In the six months between the church benefit and the murder mystery party we’d auctioned off, we grew more and more anxious. We bought a new rug, lamps, and end tables for the living room—updates we’d been planning for years but had never gotten around to. I guess we were worried that none of the older people coming would want to hang out in our house if they saw that we used a TV tray as an end table. Matt reupholstered the dining room chairs so you couldn’t tell they came from IKEA, and it took me months to plan how to feed 12 people in a way that seemed appropriately “mature.” “What if they don’t know we live in an apartment?” I’d ask Matt. “What if they think we live in a house and they hate it because there’s nowhere for 12 people to sit?” “What if they all know each other?” he’d return. “What if they all talk to each other and we don’t have anything to say?”
Then the night of the party came. As people of all ages poured into our living room, we discovered that none of them knew each other—we weren’t the only newcomers. And they loved that we lived in an old Chicago two-flat. Most of them had once lived in one as well, and we reminisced about the floorplans and the quirks of these old buildings. Rather than sitting at our dining room table or mingling, soon all 12 of us were squished together on our couch or sitting on the floor in our living room. It turned out we all really liked talking to each other and that this was easiest when we were all sitting in one room together.
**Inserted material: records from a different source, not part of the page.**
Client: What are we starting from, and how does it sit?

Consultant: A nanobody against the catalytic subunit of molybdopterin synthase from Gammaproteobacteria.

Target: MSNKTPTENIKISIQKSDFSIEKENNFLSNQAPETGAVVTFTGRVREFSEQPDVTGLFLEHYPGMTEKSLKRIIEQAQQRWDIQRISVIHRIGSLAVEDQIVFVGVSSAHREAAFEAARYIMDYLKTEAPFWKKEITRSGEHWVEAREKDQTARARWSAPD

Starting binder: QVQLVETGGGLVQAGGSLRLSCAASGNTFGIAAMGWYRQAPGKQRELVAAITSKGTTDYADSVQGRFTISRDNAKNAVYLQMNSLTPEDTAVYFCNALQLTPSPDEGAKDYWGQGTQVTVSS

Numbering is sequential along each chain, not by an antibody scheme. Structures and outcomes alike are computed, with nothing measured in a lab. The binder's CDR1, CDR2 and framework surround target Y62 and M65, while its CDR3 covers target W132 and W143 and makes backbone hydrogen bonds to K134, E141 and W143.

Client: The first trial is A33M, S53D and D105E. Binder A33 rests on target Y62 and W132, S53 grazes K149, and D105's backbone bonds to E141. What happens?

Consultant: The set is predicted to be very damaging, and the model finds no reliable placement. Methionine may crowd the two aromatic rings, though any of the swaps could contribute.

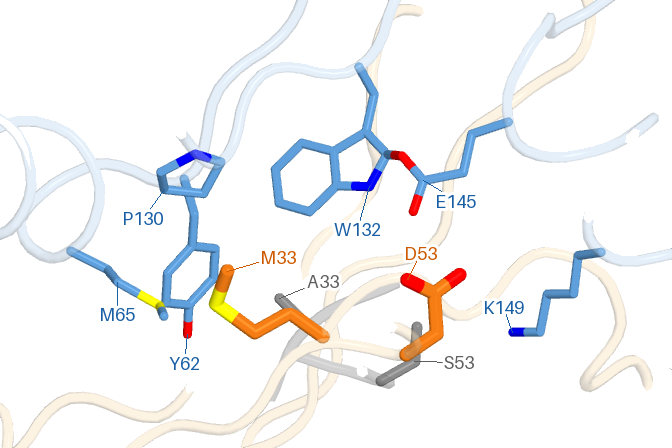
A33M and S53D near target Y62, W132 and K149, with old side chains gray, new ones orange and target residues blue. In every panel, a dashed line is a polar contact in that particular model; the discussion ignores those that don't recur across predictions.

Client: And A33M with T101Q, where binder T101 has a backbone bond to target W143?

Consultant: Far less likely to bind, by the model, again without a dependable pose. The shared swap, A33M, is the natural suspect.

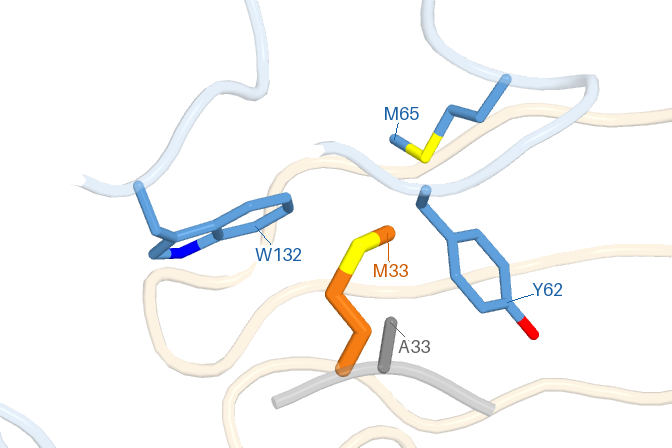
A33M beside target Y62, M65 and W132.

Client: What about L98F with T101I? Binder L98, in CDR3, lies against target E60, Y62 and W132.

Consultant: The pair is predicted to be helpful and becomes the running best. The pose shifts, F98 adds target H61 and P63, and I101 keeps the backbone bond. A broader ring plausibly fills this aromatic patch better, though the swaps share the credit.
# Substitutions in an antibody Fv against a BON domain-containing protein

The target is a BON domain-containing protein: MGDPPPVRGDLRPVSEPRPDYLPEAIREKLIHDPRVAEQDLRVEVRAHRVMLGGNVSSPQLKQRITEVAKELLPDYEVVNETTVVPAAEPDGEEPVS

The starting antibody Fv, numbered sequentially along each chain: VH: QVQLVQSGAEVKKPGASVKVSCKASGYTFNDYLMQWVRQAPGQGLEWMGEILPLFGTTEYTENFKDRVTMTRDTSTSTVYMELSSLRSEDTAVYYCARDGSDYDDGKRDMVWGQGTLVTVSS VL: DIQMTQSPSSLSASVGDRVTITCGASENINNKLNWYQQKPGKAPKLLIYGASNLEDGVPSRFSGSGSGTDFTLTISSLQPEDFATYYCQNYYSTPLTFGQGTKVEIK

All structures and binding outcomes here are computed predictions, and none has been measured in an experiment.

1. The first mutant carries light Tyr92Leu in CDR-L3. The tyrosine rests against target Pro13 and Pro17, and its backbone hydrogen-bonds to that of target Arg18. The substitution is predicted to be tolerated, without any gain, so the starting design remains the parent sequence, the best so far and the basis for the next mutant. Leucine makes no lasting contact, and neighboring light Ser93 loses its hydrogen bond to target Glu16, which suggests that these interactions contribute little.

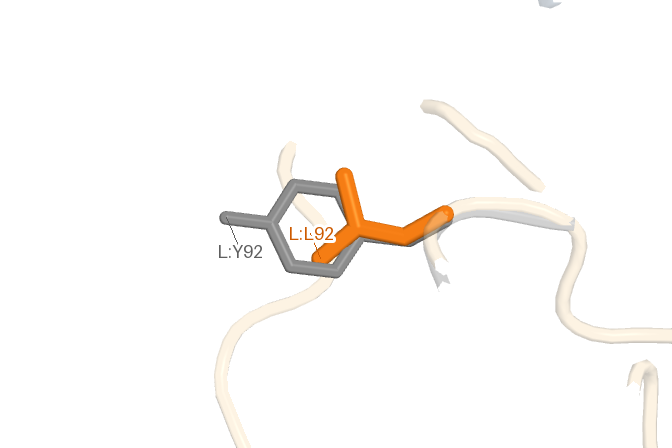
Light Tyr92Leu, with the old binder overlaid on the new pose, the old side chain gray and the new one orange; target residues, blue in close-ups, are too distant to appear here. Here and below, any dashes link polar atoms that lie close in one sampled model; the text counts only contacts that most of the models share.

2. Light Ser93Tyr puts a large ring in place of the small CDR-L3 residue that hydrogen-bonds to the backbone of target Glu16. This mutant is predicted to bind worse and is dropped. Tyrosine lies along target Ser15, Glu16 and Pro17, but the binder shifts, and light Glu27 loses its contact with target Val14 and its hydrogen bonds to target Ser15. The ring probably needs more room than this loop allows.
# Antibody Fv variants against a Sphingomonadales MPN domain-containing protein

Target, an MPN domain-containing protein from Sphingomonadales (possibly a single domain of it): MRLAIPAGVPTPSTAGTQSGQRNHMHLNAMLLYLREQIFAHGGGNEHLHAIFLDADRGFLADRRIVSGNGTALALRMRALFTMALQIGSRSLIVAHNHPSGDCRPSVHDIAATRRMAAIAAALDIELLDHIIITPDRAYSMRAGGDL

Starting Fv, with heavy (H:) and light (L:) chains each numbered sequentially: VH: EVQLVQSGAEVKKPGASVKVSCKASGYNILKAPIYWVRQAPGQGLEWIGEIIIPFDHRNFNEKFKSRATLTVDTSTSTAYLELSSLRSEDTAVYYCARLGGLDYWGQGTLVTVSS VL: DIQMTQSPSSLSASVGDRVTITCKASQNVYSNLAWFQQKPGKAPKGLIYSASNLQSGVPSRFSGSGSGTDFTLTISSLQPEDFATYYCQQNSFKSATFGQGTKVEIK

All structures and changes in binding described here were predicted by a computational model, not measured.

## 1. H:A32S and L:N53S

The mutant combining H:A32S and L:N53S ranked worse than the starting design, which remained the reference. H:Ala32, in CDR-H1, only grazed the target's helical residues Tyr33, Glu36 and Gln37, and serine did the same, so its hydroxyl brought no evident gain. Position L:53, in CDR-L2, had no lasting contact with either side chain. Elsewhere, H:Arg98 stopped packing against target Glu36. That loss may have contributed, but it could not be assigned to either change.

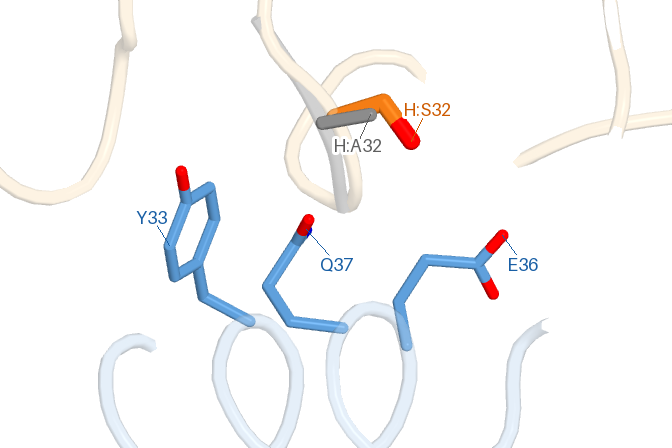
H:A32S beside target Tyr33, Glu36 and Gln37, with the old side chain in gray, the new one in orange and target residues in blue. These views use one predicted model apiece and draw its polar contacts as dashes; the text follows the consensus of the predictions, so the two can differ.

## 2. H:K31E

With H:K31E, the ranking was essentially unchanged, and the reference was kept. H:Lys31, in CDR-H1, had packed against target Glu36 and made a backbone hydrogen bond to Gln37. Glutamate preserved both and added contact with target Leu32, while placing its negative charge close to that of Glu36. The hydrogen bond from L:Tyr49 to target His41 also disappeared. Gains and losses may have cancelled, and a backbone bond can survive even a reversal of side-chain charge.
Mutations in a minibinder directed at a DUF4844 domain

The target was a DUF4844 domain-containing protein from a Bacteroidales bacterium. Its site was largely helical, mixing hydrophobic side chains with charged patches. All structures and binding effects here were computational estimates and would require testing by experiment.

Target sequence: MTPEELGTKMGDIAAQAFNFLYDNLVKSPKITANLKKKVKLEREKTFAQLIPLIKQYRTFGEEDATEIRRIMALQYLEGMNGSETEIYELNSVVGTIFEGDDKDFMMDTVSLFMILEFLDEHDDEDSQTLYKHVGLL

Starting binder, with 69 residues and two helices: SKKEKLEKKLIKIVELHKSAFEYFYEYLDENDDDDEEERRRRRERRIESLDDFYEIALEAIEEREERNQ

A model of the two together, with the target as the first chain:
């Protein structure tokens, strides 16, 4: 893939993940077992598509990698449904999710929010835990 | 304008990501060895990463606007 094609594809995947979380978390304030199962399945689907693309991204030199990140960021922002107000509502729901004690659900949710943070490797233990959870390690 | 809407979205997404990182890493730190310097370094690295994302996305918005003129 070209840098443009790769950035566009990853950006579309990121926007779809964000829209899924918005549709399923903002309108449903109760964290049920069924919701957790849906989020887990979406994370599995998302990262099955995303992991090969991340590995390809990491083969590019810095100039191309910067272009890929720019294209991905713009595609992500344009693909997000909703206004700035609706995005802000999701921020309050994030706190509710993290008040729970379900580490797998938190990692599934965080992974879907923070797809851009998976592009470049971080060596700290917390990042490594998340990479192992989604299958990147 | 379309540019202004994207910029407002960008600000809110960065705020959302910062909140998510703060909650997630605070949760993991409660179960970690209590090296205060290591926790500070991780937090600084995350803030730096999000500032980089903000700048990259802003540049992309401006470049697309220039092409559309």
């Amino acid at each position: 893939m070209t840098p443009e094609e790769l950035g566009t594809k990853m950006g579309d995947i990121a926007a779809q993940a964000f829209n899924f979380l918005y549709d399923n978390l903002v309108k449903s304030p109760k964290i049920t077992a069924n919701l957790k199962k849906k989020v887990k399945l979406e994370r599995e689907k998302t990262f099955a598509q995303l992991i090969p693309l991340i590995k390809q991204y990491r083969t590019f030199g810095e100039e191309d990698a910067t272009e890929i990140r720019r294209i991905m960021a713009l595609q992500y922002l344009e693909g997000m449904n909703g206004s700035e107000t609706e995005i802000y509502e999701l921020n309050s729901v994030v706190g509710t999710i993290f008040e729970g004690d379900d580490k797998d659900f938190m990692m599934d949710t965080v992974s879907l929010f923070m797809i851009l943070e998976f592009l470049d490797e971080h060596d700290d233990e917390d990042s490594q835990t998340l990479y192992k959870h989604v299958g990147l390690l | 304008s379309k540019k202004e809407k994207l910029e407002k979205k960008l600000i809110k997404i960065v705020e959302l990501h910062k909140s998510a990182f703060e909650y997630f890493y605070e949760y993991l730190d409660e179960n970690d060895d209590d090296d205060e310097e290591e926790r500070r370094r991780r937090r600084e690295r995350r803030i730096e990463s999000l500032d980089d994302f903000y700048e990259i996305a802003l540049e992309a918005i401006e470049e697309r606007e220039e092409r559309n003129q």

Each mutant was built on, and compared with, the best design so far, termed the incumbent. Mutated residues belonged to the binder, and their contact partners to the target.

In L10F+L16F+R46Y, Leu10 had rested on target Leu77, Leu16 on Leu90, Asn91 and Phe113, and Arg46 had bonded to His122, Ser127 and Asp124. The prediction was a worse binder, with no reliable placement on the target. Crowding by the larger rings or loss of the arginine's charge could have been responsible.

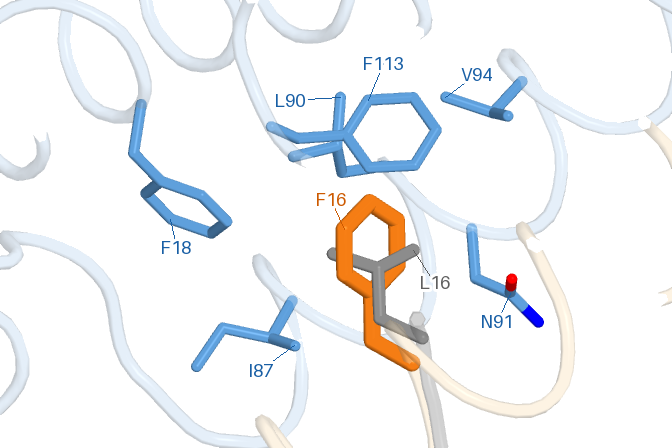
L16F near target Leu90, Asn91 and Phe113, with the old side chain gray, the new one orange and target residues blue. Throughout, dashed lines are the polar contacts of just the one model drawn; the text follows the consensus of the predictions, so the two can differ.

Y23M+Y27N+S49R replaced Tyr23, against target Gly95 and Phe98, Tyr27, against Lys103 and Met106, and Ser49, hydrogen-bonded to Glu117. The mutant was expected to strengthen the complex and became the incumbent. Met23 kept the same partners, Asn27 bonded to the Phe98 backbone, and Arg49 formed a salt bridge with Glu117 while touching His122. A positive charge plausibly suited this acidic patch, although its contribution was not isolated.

Today that’s the image I have in my head of church community: people of all ages sitting together crammed on a couch eating good food, laughing, and sharing their stories. I think of how easily I could have missed out on that kind of fellowship. If I had waited to get involved in a young adult group or if Matt and I had let our feelings of nervousness about interacting with new people get in the way of attending the auction, I never would have had this opportunity to make new friends or to realize my church is also my family.
Getting to that place of ease and fellowship isn’t easy. Finding a place to fit in meant getting out of our comfort zone and forcing ourselves to get involved in church groups or attend potlucks, sometimes even just to stay for coffee hour. It was hard and, at times, awkward, but slowly and almost without knowing it, I found myself more and more engaged in the life of the church apart from Sunday services.
The next church event Matt and I are making ourselves do? Camping. The worrying has already started: Will there be anyone else our age without kids there? Will we all have to sing camp songs together? What if we don’t like anyone or they don’t like us and we’re stuck in a tent next to them all weekend? But I also can’t wait to meet new people and experience yet another way of being church in the world, this time in a tent and under the stars.
This article also appears in the August 2018 issue of U.S. Catholic (Vol. 83, No. 8, pages 25–27).